(Records for processing begins)

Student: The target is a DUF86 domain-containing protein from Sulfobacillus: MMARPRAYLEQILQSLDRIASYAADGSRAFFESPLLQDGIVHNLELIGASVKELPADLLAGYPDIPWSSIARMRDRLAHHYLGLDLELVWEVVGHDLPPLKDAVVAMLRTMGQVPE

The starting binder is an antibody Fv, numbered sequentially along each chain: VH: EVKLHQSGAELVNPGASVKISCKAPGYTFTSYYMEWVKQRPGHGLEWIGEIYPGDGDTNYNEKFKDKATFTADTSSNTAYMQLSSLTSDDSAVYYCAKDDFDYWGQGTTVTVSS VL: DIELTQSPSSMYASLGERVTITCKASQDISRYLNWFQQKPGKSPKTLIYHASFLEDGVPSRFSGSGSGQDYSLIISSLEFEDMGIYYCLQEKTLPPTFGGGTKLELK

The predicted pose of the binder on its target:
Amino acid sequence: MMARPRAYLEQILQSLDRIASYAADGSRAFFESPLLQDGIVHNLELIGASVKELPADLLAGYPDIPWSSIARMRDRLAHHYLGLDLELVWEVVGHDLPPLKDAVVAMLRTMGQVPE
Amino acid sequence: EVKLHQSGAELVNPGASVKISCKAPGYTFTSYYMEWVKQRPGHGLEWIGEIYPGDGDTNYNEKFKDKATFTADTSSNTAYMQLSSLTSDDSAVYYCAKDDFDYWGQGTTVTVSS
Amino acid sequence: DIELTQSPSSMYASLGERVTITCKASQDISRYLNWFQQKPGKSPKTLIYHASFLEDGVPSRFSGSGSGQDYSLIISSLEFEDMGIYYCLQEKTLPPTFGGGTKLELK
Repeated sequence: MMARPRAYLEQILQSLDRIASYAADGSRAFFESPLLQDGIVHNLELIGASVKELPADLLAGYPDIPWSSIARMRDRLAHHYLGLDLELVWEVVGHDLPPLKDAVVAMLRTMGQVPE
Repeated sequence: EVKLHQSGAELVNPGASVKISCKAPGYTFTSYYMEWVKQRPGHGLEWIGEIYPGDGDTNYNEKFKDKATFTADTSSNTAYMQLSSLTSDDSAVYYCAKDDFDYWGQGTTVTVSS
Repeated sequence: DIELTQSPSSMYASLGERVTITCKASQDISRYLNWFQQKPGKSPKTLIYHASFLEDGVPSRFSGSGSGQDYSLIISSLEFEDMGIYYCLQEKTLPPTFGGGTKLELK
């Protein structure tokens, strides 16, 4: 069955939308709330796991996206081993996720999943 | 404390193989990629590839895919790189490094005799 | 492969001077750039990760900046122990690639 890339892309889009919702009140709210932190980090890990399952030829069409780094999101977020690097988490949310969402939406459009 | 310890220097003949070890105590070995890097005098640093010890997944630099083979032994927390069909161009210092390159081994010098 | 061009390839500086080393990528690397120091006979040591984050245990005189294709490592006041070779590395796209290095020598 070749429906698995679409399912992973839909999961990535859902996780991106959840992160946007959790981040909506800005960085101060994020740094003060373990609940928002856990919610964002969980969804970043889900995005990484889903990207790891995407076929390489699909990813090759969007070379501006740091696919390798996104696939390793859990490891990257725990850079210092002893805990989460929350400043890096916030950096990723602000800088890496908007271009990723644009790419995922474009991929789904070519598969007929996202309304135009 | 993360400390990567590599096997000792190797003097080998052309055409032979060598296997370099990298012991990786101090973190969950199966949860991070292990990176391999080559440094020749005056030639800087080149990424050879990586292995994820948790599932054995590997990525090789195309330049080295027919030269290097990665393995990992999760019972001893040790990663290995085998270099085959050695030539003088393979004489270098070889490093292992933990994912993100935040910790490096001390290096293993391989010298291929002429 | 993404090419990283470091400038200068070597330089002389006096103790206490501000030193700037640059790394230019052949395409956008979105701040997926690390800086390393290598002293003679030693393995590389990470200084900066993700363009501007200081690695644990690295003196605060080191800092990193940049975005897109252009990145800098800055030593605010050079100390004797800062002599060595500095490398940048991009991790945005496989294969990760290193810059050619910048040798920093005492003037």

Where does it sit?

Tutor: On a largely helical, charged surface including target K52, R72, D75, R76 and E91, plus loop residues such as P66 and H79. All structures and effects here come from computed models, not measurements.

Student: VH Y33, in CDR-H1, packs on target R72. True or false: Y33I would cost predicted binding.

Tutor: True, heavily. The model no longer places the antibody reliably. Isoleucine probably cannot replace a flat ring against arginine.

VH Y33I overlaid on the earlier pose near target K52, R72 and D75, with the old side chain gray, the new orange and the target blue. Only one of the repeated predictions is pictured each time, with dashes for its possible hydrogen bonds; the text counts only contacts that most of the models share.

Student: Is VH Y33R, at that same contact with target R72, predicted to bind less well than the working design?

(Records for processing ends)

(Your assignment):
Could you restate word for word the lines above from the one containing "Student: VH Y33, in" through the one containing "VH Y33I overlaid", both included, and nothing else?

(Exercise solution):
Student: VH Y33, in CDR-H1, packs on target R72. True or false: Y33I would cost predicted binding.

Tutor: True, heavily. The model no longer places the antibody reliably. Isoleucine probably cannot replace a flat ring against arginine.

VH Y33I overlaid on the earlier pose near target K52, R72 and D75, with the old side chain gray, the new orange and the target blue. Only one of the repeated predictions is pictured each time, with dashes for its possible hydrogen bonds; the text counts only contacts that most of the models share.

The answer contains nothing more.